Saved data entries
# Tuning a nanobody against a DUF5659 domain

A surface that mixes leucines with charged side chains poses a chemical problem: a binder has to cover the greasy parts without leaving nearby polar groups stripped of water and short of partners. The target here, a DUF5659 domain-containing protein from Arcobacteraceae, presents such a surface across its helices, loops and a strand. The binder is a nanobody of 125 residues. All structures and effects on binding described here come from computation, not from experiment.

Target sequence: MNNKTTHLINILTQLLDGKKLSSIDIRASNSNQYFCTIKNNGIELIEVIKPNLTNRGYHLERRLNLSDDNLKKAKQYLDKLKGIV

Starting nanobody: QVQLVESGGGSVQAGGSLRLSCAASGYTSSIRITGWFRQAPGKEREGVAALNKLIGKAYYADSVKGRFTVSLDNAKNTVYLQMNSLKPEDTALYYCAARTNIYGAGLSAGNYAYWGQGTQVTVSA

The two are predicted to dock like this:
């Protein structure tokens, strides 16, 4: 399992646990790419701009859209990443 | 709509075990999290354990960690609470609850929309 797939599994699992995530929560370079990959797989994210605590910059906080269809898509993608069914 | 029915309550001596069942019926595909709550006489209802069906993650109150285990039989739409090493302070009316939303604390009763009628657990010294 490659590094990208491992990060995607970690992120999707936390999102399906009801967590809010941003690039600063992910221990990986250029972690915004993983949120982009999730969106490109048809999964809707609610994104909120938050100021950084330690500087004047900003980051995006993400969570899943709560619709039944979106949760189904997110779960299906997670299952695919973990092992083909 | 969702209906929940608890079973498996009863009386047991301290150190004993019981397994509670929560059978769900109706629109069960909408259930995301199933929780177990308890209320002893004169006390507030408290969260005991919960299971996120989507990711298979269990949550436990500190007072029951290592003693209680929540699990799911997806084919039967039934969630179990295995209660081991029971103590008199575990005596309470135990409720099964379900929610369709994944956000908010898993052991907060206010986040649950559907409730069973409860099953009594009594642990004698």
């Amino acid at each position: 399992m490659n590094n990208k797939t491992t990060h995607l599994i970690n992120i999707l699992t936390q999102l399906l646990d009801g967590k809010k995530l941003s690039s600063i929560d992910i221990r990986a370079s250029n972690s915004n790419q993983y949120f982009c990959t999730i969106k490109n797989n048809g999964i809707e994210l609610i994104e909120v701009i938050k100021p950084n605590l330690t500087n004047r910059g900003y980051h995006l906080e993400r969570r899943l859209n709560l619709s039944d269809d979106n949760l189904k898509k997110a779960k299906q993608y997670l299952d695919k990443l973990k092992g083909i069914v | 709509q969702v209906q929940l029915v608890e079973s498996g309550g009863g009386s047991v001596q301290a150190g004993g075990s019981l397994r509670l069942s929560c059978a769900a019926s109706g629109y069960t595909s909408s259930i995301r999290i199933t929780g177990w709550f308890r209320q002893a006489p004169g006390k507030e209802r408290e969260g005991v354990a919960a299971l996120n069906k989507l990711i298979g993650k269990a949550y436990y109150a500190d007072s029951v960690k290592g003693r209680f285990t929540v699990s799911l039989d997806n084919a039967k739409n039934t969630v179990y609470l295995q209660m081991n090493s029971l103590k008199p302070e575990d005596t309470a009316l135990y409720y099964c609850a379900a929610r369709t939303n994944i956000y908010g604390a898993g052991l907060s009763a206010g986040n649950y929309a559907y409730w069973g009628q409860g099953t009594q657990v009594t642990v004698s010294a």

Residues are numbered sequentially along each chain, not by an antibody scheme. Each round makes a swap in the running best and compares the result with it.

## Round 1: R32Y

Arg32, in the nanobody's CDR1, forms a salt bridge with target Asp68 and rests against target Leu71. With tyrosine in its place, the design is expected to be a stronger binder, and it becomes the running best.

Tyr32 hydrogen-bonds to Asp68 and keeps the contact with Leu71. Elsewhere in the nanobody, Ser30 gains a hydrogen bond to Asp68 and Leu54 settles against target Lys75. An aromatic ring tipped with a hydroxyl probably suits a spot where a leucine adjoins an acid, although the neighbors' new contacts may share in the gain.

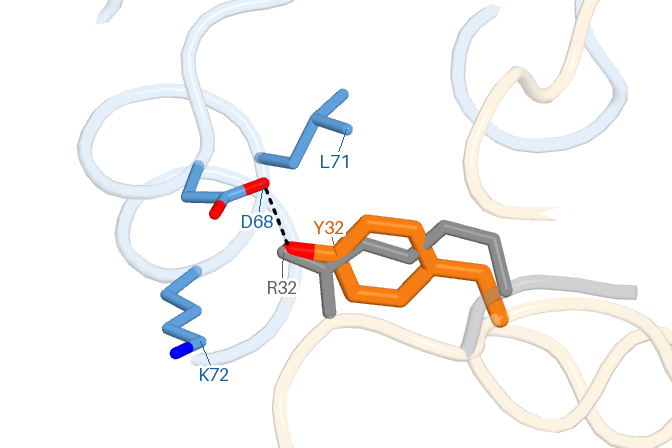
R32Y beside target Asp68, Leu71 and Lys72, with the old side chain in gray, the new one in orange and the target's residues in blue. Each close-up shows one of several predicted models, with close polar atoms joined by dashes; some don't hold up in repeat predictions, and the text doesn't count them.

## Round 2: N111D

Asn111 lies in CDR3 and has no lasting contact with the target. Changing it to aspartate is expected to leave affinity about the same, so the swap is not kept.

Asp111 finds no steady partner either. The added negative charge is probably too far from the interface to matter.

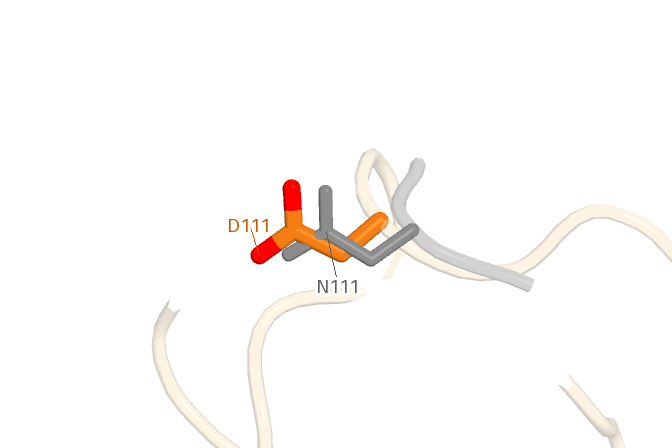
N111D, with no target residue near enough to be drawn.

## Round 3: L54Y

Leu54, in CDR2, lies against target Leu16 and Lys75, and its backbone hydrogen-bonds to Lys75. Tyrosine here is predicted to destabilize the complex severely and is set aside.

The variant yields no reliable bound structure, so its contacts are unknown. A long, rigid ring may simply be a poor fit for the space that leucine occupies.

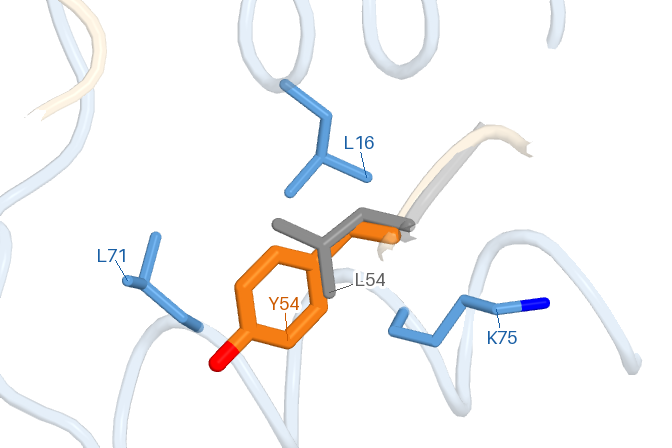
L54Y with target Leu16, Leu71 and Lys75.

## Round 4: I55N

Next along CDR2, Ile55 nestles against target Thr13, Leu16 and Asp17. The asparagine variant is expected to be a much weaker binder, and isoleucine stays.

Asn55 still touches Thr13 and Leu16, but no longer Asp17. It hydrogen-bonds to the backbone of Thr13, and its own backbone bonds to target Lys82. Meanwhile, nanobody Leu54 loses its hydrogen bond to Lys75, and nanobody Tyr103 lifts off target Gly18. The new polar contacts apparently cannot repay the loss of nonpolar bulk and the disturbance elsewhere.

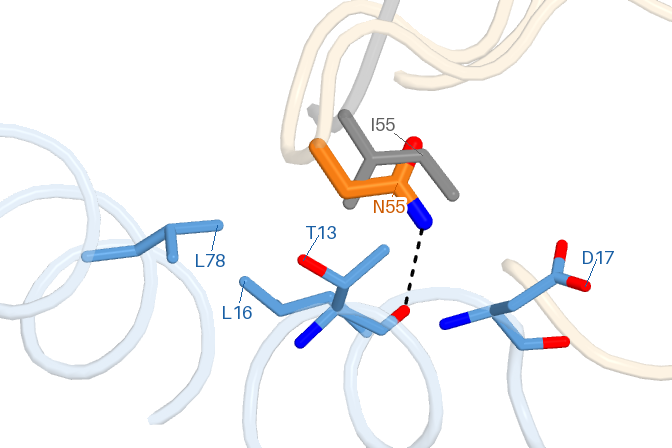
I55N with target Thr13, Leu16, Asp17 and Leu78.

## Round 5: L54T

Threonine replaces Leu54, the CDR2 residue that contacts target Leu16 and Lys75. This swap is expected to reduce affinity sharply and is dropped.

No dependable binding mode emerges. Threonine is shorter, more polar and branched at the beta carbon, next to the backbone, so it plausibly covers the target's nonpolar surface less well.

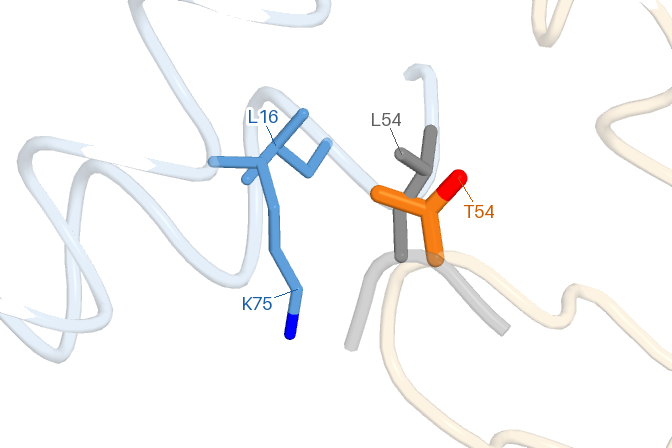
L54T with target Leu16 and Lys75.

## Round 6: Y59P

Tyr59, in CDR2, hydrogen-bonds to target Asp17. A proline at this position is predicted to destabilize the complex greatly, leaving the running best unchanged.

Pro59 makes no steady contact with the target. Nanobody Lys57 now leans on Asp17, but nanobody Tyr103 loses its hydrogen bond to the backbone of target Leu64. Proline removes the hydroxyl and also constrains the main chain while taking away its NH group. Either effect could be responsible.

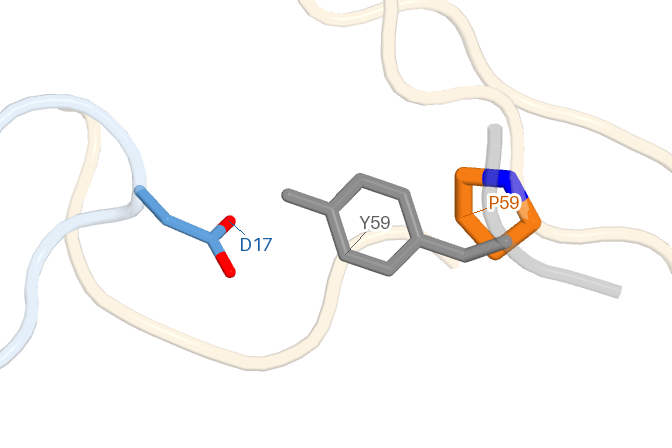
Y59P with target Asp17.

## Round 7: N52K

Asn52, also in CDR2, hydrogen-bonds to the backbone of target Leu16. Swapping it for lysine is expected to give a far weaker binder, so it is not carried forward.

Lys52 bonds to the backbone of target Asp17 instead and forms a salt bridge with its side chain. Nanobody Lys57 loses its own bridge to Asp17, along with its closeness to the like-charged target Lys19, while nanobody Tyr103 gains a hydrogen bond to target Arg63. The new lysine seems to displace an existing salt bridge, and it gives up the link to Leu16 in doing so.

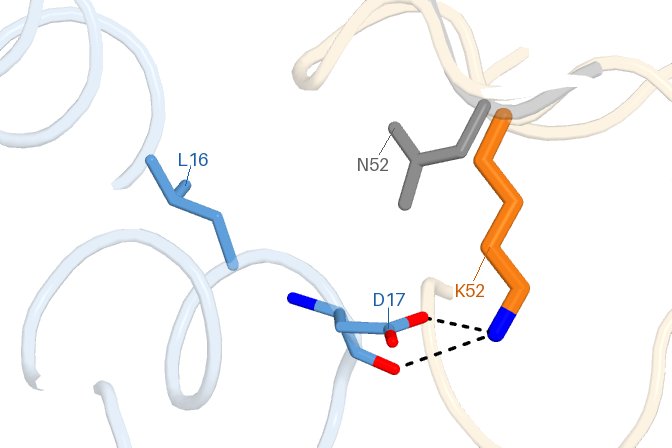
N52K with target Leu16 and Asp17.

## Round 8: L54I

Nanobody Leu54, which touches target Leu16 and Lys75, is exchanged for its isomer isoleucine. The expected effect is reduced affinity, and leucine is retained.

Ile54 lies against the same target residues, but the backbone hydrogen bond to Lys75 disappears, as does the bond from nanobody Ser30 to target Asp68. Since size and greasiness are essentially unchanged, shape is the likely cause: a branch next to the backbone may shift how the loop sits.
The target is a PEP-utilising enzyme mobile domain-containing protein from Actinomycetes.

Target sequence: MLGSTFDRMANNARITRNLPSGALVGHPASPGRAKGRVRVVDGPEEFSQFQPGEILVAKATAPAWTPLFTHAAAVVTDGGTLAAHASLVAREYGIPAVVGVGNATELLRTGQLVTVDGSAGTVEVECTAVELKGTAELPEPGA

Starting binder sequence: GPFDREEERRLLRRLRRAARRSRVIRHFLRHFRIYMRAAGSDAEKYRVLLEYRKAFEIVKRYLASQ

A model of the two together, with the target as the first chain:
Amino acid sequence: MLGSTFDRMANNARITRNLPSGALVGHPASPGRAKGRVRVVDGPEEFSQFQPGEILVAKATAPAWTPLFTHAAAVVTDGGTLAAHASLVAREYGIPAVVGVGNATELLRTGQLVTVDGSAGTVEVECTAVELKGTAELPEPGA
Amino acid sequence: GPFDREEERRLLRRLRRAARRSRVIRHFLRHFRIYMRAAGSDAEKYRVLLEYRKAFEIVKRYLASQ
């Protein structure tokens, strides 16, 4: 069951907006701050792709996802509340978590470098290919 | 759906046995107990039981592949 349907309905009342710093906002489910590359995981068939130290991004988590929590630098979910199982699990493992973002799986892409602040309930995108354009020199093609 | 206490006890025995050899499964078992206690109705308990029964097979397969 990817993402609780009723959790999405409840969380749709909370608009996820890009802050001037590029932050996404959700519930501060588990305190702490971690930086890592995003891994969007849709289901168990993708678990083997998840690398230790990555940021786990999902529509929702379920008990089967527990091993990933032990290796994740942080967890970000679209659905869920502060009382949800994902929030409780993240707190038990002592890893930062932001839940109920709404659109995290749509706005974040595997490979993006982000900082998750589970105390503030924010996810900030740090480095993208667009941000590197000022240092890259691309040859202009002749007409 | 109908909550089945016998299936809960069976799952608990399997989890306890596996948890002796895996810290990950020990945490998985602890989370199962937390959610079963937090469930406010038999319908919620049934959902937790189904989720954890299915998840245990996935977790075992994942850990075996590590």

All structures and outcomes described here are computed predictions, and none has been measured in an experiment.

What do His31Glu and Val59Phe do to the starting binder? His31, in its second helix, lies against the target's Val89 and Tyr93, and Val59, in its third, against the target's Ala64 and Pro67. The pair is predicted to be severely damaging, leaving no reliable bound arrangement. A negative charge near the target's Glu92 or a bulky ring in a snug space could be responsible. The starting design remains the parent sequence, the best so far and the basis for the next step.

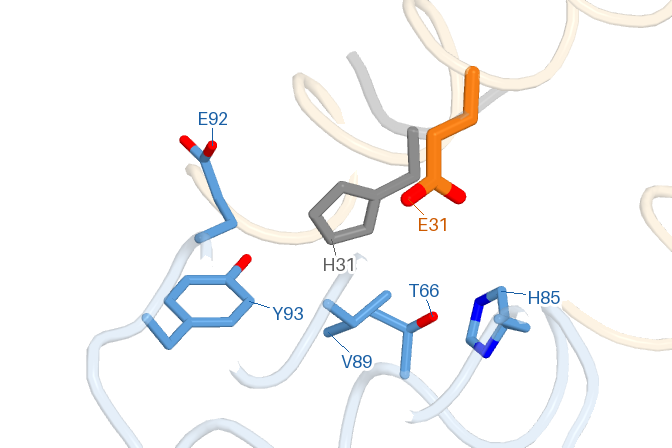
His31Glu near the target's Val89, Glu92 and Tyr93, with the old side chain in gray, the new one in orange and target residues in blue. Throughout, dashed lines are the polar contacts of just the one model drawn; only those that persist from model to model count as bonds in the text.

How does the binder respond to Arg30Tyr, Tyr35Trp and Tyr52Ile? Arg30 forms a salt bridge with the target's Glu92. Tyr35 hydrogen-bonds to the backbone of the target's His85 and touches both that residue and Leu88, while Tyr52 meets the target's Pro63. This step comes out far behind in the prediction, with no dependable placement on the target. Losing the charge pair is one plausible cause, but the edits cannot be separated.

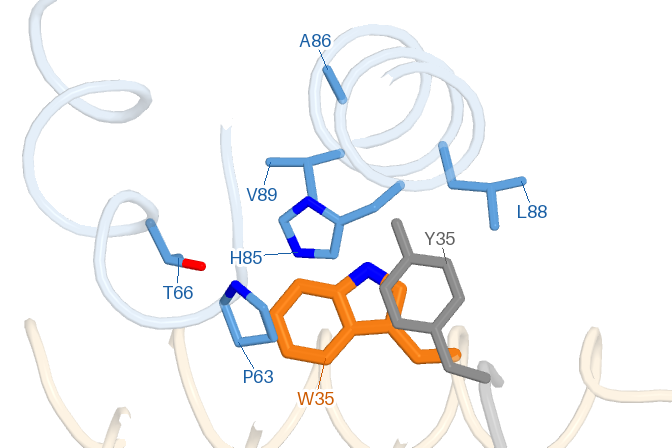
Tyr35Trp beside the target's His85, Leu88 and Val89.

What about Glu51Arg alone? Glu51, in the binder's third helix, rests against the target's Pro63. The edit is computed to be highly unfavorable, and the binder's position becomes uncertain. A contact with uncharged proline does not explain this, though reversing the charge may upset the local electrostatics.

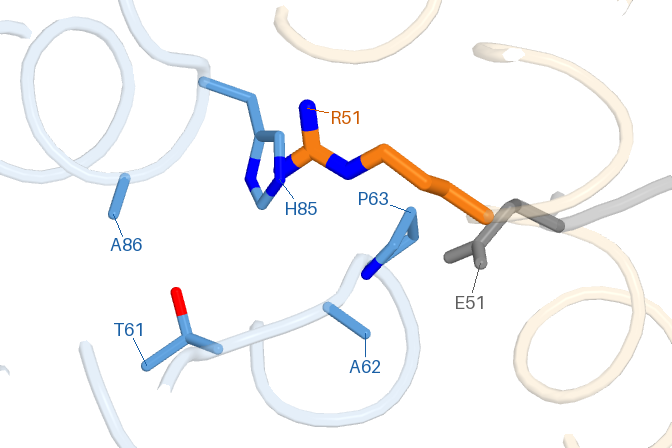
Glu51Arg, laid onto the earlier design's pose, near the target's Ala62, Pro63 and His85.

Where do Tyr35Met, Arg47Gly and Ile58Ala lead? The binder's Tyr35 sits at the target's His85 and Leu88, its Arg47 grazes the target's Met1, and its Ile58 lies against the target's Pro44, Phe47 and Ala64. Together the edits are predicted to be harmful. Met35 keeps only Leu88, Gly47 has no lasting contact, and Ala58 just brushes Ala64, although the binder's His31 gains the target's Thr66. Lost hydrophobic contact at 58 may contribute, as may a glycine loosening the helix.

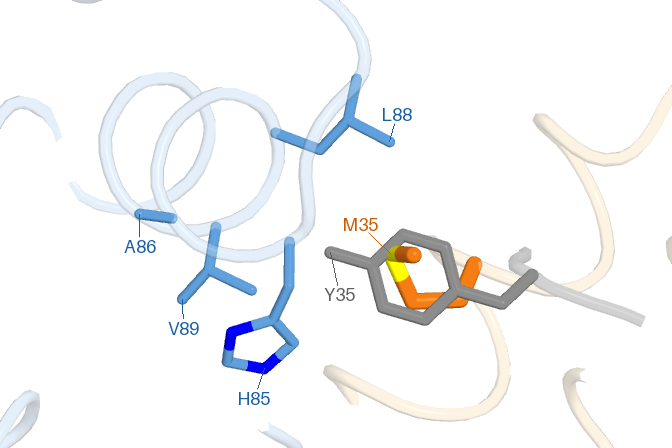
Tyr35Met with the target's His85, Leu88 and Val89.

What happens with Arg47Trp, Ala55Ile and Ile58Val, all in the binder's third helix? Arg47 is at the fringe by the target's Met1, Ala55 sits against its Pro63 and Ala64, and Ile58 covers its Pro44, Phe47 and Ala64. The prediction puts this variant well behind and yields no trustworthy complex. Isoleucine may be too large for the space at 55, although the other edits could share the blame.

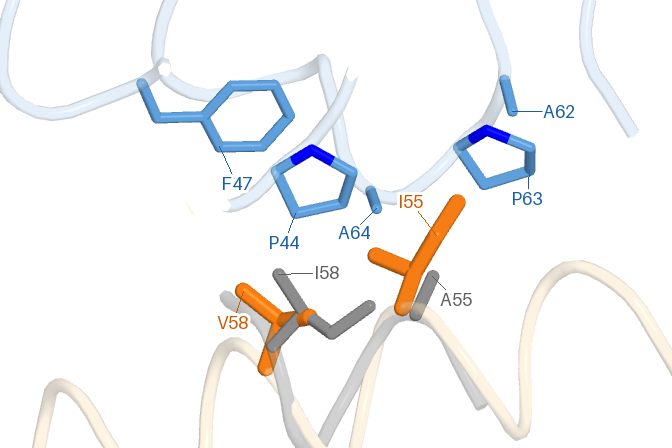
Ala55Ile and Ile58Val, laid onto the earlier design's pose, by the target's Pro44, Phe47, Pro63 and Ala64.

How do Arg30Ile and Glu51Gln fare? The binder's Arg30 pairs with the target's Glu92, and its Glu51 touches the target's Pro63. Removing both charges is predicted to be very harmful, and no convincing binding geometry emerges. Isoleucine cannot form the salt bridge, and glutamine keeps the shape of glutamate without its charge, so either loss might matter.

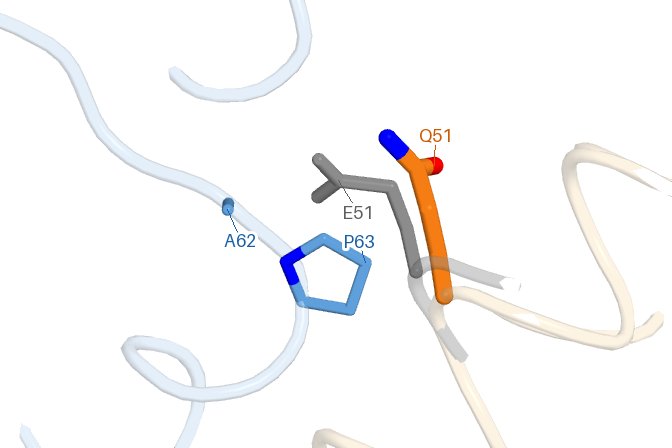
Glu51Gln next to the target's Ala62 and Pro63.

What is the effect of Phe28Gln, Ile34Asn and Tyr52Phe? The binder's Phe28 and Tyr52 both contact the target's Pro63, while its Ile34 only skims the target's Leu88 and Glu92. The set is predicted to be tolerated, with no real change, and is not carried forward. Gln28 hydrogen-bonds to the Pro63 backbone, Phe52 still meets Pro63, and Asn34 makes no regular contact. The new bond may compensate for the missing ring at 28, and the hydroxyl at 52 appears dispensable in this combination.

• Activity: Copy all the lines above that hold the string "GPFDREEERRLLRRLRRAARRSRVIRHFLRHFRIYMRAAGSDAEKYRVLLEYRKAFEIVKRYLASQ".

• Solution for this exercise:
Starting binder sequence: GPFDREEERRLLRRLRRAARRSRVIRHFLRHFRIYMRAAGSDAEKYRVLLEYRKAFEIVKRYLASQ
Amino acid sequence: GPFDREEERRLLRRLRRAARRSRVIRHFLRHFRIYMRAAGSDAEKYRVLLEYRKAFEIVKRYLASQ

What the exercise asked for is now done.